Some listeners of a Toronto radio station last month learned the hard way that keeping private information private is not always easy. The radio station, along with a local pizza chain, announced a contest that would offer the winner the opportunity to have a walk-on role on the hit TV show Friends, if they entered online. The entry form required the entrant’s name, phone number and e-mail address, as well as the same information for a list of his or her friends. The night before the contest was set to launch, the advertised prize fell through. The station quickly had to find a prize to give away equivalent to the T.V. role, and decided to instead offer the winner $25,000. The station made announcements on air about the change throughout the first day of the contest, but also sent out an e-mail to the contestants to notify them of the change. The problem: the e-mail that was sent out included the e-mail address of every single recipient. Instead of simply blocking or using the blind carbon copy feature available in e-mail programs, every single entrant’s address was exposed to everyone else receiving the e-mail. The radio station features a link to its privacy policy on its Web site, and the station’s program manager told Network World Canada that the exposure of e-mail addresses was a grave oversight, and that the person who sent out the e-mail had made a grave error. “We made a mistake, and I apologize for that,” she said. She explained that under normal circumstances, the only way the station would have to notify its listeners of any changes to its contests would be on air, but in this particular situation they had all the entrants’ e-mail addresses. The night before the contest was set to launch, she said the staff went to their Web master to get the message out, but “he was unavailable, and one of our people here tried to be proactive by doing it themselves…unfortunately she acted without asking, and sometimes junior people make mistakes, but they have good intentions.”
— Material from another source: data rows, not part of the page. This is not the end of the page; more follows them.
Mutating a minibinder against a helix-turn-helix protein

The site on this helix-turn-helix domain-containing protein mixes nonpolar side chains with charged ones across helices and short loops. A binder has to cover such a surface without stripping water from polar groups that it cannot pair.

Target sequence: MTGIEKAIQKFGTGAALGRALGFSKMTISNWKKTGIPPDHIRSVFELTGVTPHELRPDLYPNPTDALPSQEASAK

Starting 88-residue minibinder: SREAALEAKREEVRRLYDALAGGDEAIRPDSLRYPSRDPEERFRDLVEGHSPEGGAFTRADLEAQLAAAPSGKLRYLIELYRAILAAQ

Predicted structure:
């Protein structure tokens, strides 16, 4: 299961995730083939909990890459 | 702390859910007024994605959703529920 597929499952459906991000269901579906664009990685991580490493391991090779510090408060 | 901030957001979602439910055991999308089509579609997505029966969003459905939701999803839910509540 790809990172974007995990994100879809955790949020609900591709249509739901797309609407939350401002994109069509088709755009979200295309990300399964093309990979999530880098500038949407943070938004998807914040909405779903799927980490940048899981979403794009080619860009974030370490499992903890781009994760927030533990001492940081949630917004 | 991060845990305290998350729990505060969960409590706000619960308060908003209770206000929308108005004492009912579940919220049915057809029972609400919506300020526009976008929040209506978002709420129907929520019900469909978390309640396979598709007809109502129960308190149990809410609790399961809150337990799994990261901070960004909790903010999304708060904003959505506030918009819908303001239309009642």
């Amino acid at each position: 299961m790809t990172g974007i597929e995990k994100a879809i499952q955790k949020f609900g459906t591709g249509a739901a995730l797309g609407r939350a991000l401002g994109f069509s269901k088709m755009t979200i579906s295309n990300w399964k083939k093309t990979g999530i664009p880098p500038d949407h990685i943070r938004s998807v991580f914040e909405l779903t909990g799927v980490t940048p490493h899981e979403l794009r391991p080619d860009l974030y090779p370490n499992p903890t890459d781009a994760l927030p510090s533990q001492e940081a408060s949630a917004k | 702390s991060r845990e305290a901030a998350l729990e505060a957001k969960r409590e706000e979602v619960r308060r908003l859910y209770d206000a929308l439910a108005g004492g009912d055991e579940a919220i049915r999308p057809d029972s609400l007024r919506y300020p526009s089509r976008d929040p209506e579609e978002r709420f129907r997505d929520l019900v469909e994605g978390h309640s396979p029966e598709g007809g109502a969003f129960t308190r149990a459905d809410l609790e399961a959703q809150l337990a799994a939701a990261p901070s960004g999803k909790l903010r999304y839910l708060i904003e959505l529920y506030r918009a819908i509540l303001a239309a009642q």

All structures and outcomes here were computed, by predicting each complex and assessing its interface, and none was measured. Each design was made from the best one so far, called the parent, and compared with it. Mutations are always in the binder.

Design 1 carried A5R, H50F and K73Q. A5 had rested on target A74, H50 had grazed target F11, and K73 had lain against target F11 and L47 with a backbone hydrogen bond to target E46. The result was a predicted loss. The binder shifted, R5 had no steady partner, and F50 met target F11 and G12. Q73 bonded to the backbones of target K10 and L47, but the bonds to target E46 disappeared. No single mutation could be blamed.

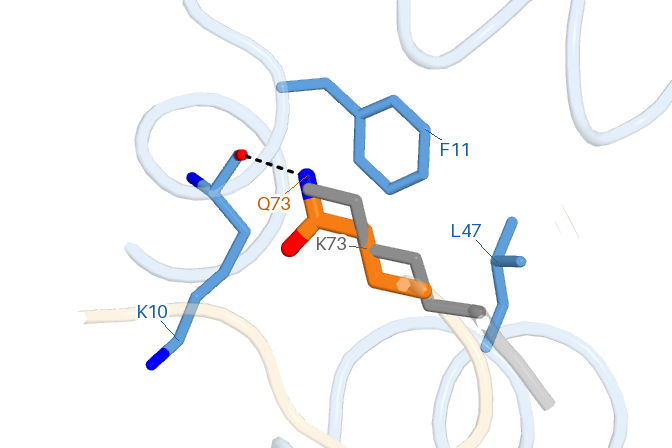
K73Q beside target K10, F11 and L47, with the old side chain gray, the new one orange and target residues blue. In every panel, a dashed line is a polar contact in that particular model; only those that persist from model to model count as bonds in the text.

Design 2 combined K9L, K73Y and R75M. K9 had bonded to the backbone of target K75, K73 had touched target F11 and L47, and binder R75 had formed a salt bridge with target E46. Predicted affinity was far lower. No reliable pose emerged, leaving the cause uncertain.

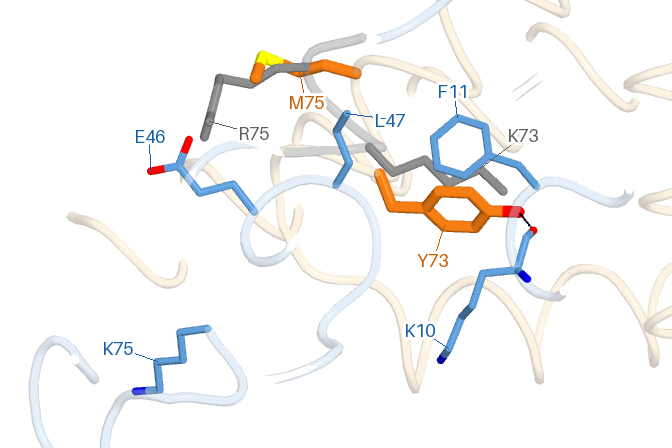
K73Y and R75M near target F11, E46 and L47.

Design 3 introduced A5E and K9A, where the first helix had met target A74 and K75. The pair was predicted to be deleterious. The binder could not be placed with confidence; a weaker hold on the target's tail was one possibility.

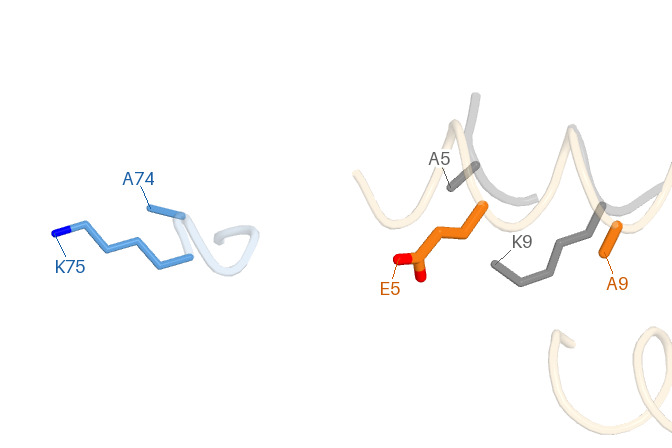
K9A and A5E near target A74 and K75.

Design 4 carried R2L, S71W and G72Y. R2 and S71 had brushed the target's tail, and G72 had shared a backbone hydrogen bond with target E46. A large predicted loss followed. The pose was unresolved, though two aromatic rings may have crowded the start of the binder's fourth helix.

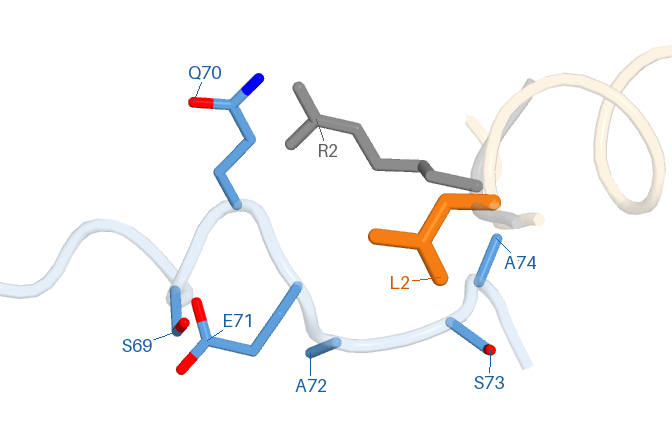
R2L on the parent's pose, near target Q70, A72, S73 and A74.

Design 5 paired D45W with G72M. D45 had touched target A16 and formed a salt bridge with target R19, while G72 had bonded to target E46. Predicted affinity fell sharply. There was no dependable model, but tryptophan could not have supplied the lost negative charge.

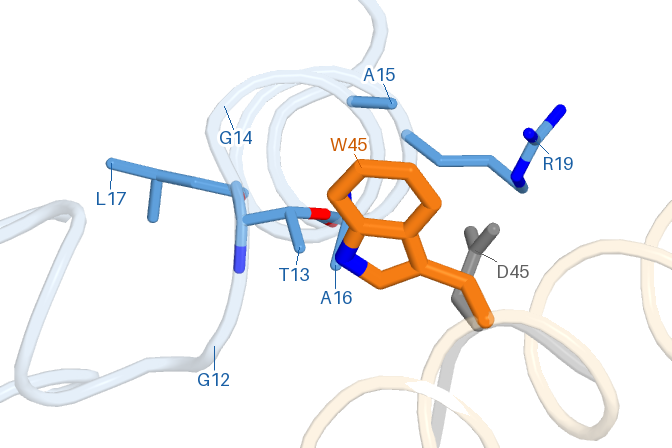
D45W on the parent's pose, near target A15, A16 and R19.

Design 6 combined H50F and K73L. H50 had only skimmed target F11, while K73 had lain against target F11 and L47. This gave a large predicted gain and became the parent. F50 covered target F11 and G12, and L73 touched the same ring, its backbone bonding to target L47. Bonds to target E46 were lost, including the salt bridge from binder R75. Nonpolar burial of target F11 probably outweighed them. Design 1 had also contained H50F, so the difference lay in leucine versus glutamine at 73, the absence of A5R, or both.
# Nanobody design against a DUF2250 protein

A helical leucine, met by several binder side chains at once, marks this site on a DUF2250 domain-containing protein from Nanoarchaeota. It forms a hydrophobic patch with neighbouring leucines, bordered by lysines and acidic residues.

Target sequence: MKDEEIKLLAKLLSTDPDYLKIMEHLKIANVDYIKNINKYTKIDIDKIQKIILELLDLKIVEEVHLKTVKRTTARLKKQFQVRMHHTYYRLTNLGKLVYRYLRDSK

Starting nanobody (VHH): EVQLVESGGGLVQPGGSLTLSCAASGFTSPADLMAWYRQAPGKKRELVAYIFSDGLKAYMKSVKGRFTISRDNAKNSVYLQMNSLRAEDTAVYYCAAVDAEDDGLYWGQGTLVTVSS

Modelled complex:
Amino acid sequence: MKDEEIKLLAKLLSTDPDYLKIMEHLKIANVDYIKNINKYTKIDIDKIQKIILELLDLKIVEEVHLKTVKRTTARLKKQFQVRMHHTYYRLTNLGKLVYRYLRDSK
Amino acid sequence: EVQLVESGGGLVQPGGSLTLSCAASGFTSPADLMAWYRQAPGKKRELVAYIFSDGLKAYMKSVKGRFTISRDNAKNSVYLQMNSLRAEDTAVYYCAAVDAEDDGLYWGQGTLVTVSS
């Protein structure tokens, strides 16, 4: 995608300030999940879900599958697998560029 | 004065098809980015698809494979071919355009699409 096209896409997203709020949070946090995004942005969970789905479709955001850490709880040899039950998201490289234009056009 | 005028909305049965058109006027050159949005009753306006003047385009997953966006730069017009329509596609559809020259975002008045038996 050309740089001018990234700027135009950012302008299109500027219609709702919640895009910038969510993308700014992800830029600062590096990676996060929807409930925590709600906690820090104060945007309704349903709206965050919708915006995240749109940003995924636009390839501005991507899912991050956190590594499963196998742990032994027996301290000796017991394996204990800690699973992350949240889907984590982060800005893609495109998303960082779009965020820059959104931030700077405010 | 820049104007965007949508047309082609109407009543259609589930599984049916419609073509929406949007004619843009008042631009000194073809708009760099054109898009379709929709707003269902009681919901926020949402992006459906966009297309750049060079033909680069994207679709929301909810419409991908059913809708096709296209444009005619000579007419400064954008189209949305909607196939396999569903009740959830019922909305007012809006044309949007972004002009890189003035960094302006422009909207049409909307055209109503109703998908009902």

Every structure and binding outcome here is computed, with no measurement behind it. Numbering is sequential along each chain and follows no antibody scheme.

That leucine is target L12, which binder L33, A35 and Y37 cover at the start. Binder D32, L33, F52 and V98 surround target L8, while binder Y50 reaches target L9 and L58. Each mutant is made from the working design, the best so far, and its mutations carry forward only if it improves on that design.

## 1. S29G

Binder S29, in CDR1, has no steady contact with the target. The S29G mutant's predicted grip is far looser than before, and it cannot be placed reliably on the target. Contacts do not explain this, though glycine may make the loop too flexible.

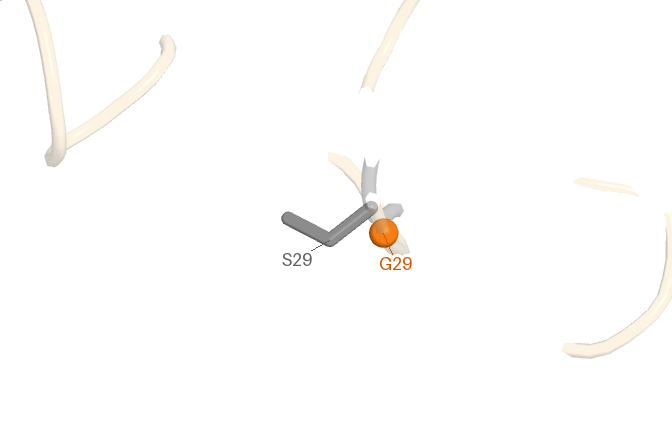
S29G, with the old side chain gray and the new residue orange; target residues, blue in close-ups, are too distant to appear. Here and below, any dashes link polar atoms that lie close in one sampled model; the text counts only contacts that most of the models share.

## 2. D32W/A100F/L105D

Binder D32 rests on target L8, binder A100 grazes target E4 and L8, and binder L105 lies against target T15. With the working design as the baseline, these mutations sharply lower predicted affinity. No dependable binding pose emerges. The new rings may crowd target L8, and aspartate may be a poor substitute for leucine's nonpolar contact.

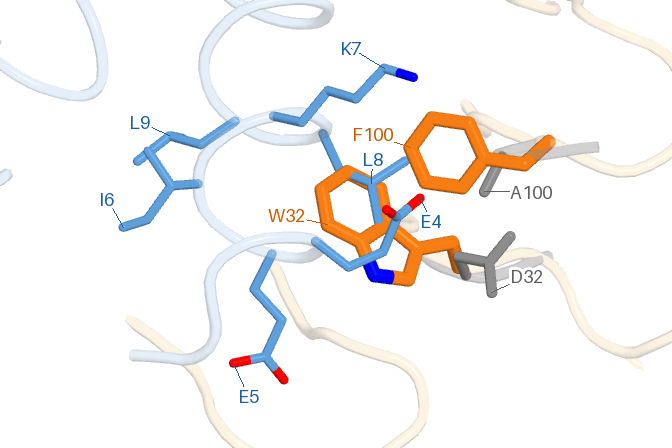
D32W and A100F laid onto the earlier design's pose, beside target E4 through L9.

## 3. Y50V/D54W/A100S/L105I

Piracy pirate pleads guilty
The co-leader of one of the oldest piracy groups on the Internet, arrested last December in a federal software piracy probe, pleaded guilty last month to conspiracy charges in a U.S. federal court. The suspect, identified as John Sankus Jr., 28, of Philadelphia, faces up to five years in prison and a US$250,000 fine for his part in an international Internet software piracy group known as DrinkOrDie, according to the U.S. attorney’s office for the Eastern District of Virginia. DrinkOrDie has allegedly been involved in the illegal online distribution of pirated copies of copyrighted software, computer games and movies, according to the U.S. government, which also says Sankus was responsible for the management and supervision of the activities of DrinkOrDie’s members. He allegedly supervised some 60 people who acquired the pirated titles, defeated security features and then distributed the counterfeit titles around the world. He was charged with one felony count of conspiracy to commit criminal copyright infringement. The DrinkOrDie group was one of several piracy operations targeted as part of several federal investigations into international software piracy during the past two years. More than 100 search warrants were served last December against suspects allegedly involved in piracy syndicates, including Sankus.
Hybrid happenings
Samsung Electronics Co. Ltd. plans to put on sale in the U.S. a new version of its Palm-OS based personal digital assistant (PDA) cell-phone handset in April. The company unveiled the new phone, which is smaller and lighter than its current model, this week at the Expo Comm Korea exhibition in Seoul. The SPH-M330 is a trimode handset which will work on CDMA2000 1X (Code Division Multiple Access) networks. It also adds support for gpsOne, a hybrid service that combines signals from Global Positioning System (GPS) satellites and CDMA base stations to determine a user’s location. That information can then be used with software to display maps of the immediate vicinity of the user or provide location-based directory services. A touch-sensitive, 256-color, 160- by 240-pixel LCD (liquid crystal display) takes up a large part of the face of the device and doubles as both PDA screen and, when used as a telephone, an on-screen keypad. Other features include a 16-polyphonic-tone ringer, speakerphone function, infrared port, voice memo, voice dialling and support for an external camera. Canadian availability of the offering was not available at press time.